**Work to complete**
Copy the lines below exactly. No picture goes into the copy.

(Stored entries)
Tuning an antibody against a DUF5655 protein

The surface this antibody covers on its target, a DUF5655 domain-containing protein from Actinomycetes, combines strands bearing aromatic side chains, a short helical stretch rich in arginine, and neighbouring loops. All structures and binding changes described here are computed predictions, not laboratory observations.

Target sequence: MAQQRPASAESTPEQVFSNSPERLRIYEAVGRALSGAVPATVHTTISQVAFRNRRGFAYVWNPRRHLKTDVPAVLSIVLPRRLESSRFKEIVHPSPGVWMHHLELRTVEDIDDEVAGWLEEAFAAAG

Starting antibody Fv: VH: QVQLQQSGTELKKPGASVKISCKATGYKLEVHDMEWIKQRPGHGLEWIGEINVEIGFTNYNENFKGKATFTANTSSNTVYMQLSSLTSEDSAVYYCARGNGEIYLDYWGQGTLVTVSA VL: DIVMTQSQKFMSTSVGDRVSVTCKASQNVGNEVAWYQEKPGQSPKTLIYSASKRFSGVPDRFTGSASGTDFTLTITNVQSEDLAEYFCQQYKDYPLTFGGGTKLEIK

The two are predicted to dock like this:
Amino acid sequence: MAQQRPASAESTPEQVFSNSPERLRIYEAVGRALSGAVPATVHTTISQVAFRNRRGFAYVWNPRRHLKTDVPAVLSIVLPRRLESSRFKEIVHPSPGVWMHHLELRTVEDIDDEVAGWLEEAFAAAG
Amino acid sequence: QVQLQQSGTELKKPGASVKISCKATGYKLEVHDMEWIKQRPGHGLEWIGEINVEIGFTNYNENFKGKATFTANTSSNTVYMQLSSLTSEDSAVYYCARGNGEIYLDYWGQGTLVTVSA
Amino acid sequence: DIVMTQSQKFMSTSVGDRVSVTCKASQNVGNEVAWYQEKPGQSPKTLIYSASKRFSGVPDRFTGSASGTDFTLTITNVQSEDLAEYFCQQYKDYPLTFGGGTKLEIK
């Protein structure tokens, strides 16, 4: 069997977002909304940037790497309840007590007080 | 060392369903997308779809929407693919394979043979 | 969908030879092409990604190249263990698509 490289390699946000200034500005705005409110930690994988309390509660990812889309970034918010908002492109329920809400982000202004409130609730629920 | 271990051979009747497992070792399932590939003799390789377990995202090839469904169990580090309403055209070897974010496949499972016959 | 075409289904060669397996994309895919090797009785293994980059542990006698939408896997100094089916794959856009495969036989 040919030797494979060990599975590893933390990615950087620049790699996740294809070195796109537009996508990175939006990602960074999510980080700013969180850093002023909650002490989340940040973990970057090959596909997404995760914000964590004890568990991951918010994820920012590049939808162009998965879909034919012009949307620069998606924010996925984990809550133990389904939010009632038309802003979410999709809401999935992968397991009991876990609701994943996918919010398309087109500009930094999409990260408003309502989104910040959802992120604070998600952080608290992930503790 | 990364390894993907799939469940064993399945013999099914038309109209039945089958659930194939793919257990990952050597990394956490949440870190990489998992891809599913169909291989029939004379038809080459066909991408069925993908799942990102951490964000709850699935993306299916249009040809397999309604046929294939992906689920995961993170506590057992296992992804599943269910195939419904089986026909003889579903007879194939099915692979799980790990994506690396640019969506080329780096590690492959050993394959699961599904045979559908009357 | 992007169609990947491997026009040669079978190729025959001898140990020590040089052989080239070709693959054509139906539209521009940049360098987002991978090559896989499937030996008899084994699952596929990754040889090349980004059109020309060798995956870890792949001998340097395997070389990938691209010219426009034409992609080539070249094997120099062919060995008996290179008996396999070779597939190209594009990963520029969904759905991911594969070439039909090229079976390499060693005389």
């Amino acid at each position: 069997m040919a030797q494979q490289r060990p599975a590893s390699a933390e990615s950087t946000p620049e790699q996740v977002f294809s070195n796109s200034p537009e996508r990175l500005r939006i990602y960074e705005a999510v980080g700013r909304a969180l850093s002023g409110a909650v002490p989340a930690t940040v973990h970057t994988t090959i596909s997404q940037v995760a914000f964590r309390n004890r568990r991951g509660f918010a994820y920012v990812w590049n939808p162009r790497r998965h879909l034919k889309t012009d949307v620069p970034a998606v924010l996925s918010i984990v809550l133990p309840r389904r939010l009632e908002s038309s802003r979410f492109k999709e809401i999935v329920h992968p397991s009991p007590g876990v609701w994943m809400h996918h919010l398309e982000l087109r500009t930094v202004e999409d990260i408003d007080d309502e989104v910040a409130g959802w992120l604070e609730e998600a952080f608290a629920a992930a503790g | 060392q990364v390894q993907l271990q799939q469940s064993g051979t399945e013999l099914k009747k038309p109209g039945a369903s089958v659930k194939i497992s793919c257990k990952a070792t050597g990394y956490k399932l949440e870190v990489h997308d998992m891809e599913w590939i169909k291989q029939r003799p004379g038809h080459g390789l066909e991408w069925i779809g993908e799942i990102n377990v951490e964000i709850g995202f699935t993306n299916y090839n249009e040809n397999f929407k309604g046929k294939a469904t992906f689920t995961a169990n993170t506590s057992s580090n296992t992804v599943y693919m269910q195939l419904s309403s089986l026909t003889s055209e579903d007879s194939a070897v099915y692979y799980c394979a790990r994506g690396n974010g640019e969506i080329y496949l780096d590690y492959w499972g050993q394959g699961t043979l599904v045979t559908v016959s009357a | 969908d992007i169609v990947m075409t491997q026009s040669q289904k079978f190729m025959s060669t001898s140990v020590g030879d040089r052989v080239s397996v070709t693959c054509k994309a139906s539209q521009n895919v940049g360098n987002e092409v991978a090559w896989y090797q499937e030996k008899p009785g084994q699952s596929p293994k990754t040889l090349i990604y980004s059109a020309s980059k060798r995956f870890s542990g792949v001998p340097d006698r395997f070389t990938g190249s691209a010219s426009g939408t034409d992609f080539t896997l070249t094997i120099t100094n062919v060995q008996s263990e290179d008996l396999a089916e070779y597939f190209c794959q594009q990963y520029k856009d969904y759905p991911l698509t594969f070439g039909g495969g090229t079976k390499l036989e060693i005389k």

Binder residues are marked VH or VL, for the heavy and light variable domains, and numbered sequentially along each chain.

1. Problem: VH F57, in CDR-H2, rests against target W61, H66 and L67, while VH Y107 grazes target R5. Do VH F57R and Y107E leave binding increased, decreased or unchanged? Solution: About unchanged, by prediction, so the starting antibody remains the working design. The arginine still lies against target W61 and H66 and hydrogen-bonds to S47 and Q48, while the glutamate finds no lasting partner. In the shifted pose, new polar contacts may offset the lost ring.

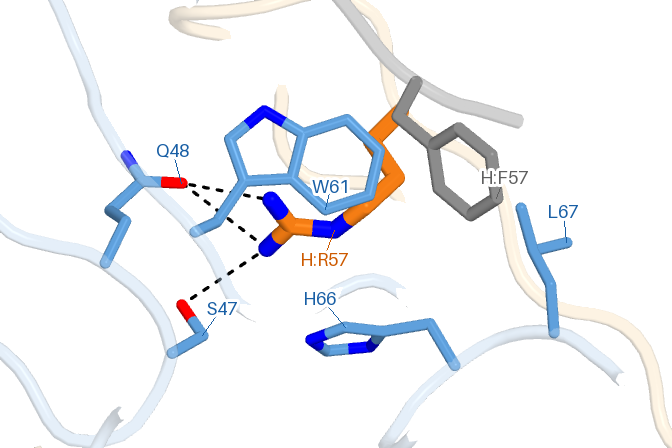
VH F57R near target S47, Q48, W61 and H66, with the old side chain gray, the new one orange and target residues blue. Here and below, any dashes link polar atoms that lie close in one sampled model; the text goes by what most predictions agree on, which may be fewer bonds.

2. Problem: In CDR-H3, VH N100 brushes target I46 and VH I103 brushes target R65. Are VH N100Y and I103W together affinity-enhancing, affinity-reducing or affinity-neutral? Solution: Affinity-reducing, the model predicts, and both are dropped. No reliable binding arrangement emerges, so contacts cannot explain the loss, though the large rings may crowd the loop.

**Solution for this problem**
Tuning an antibody against a DUF5655 protein

The surface this antibody covers on its target, a DUF5655 domain-containing protein from Actinomycetes, combines strands bearing aromatic side chains, a short helical stretch rich in arginine, and neighbouring loops. All structures and binding changes described here are computed predictions, not laboratory observations.

Target sequence: MAQQRPASAESTPEQVFSNSPERLRIYEAVGRALSGAVPATVHTTISQVAFRNRRGFAYVWNPRRHLKTDVPAVLSIVLPRRLESSRFKEIVHPSPGVWMHHLELRTVEDIDDEVAGWLEEAFAAAG

Starting antibody Fv: VH: QVQLQQSGTELKKPGASVKISCKATGYKLEVHDMEWIKQRPGHGLEWIGEINVEIGFTNYNENFKGKATFTANTSSNTVYMQLSSLTSEDSAVYYCARGNGEIYLDYWGQGTLVTVSA VL: DIVMTQSQKFMSTSVGDRVSVTCKASQNVGNEVAWYQEKPGQSPKTLIYSASKRFSGVPDRFTGSASGTDFTLTITNVQSEDLAEYFCQQYKDYPLTFGGGTKLEIK

The two are predicted to dock like this:
Amino acid sequence: MAQQRPASAESTPEQVFSNSPERLRIYEAVGRALSGAVPATVHTTISQVAFRNRRGFAYVWNPRRHLKTDVPAVLSIVLPRRLESSRFKEIVHPSPGVWMHHLELRTVEDIDDEVAGWLEEAFAAAG
Amino acid sequence: QVQLQQSGTELKKPGASVKISCKATGYKLEVHDMEWIKQRPGHGLEWIGEINVEIGFTNYNENFKGKATFTANTSSNTVYMQLSSLTSEDSAVYYCARGNGEIYLDYWGQGTLVTVSA
Amino acid sequence: DIVMTQSQKFMSTSVGDRVSVTCKASQNVGNEVAWYQEKPGQSPKTLIYSASKRFSGVPDRFTGSASGTDFTLTITNVQSEDLAEYFCQQYKDYPLTFGGGTKLEIK
């Protein structure tokens, strides 16, 4: 069997977002909304940037790497309840007590007080 | 060392369903997308779809929407693919394979043979 | 969908030879092409990604190249263990698509 490289390699946000200034500005705005409110930690994988309390509660990812889309970034918010908002492109329920809400982000202004409130609730629920 | 271990051979009747497992070792399932590939003799390789377990995202090839469904169990580090309403055209070897974010496949499972016959 | 075409289904060669397996994309895919090797009785293994980059542990006698939408896997100094089916794959856009495969036989 040919030797494979060990599975590893933390990615950087620049790699996740294809070195796109537009996508990175939006990602960074999510980080700013969180850093002023909650002490989340940040973990970057090959596909997404995760914000964590004890568990991951918010994820920012590049939808162009998965879909034919012009949307620069998606924010996925984990809550133990389904939010009632038309802003979410999709809401999935992968397991009991876990609701994943996918919010398309087109500009930094999409990260408003309502989104910040959802992120604070998600952080608290992930503790 | 990364390894993907799939469940064993399945013999099914038309109209039945089958659930194939793919257990990952050597990394956490949440870190990489998992891809599913169909291989029939004379038809080459066909991408069925993908799942990102951490964000709850699935993306299916249009040809397999309604046929294939992906689920995961993170506590057992296992992804599943269910195939419904089986026909003889579903007879194939099915692979799980790990994506690396640019969506080329780096590690492959050993394959699961599904045979559908009357 | 992007169609990947491997026009040669079978190729025959001898140990020590040089052989080239070709693959054509139906539209521009940049360098987002991978090559896989499937030996008899084994699952596929990754040889090349980004059109020309060798995956870890792949001998340097395997070389990938691209010219426009034409992609080539070249094997120099062919060995008996290179008996396999070779597939190209594009990963520029969904759905991911594969070439039909090229079976390499060693005389």
């Amino acid at each position: 069997m040919a030797q494979q490289r060990p599975a590893s390699a933390e990615s950087t946000p620049e790699q996740v977002f294809s070195n796109s200034p537009e996508r990175l500005r939006i990602y960074e705005a999510v980080g700013r909304a969180l850093s002023g409110a909650v002490p989340a930690t940040v973990h970057t994988t090959i596909s997404q940037v995760a914000f964590r309390n004890r568990r991951g509660f918010a994820y920012v990812w590049n939808p162009r790497r998965h879909l034919k889309t012009d949307v620069p970034a998606v924010l996925s918010i984990v809550l133990p309840r389904r939010l009632e908002s038309s802003r979410f492109k999709e809401i999935v329920h992968p397991s009991p007590g876990v609701w994943m809400h996918h919010l398309e982000l087109r500009t930094v202004e999409d990260i408003d007080d309502e989104v910040a409130g959802w992120l604070e609730e998600a952080f608290a629920a992930a503790g | 060392q990364v390894q993907l271990q799939q469940s064993g051979t399945e013999l099914k009747k038309p109209g039945a369903s089958v659930k194939i497992s793919c257990k990952a070792t050597g990394y956490k399932l949440e870190v990489h997308d998992m891809e599913w590939i169909k291989q029939r003799p004379g038809h080459g390789l066909e991408w069925i779809g993908e799942i990102n377990v951490e964000i709850g995202f699935t993306n299916y090839n249009e040809n397999f929407k309604g046929k294939a469904t992906f689920t995961a169990n993170t506590s057992s580090n296992t992804v599943y693919m269910q195939l419904s309403s089986l026909t003889s055209e579903d007879s194939a070897v099915y692979y799980c394979a790990r994506g690396n974010g640019e969506i080329y496949l780096d590690y492959w499972g050993q394959g699961t043979l599904v045979t559908v016959s009357a | 969908d992007i169609v990947m075409t491997q026009s040669q289904k079978f190729m025959s060669t001898s140990v020590g030879d040089r052989v080239s397996v070709t693959c054509k994309a139906s539209q521009n895919v940049g360098n987002e092409v991978a090559w896989y090797q499937e030996k008899p009785g084994q699952s596929p293994k990754t040889l090349i990604y980004s059109a020309s980059k060798r995956f870890s542990g792949v001998p340097d006698r395997f070389t990938g190249s691209a010219s426009g939408t034409d992609f080539t896997l070249t094997i120099t100094n062919v060995q008996s263990e290179d008996l396999a089916e070779y597939f190209c794959q594009q990963y520029k856009d969904y759905p991911l698509t594969f070439g039909g495969g090229t079976k390499l036989e060693i005389k």

Binder residues are marked VH or VL, for the heavy and light variable domains, and numbered sequentially along each chain.

1. Problem: VH F57, in CDR-H2, rests against target W61, H66 and L67, while VH Y107 grazes target R5. Do VH F57R and Y107E leave binding increased, decreased or unchanged? Solution: About unchanged, by prediction, so the starting antibody remains the working design. The arginine still lies against target W61 and H66 and hydrogen-bonds to S47 and Q48, while the glutamate finds no lasting partner. In the shifted pose, new polar contacts may offset the lost ring.

VH F57R near target S47, Q48, W61 and H66, with the old side chain gray, the new one orange and target residues blue. Here and below, any dashes link polar atoms that lie close in one sampled model; the text goes by what most predictions agree on, which may be fewer bonds.

2. Problem: In CDR-H3, VH N100 brushes target I46 and VH I103 brushes target R65. Are VH N100Y and I103W together affinity-enhancing, affinity-reducing or affinity-neutral? Solution: Affinity-reducing, the model predicts, and both are dropped. No reliable binding arrangement emerges, so contacts cannot explain the loss, though the large rings may crowd the loop.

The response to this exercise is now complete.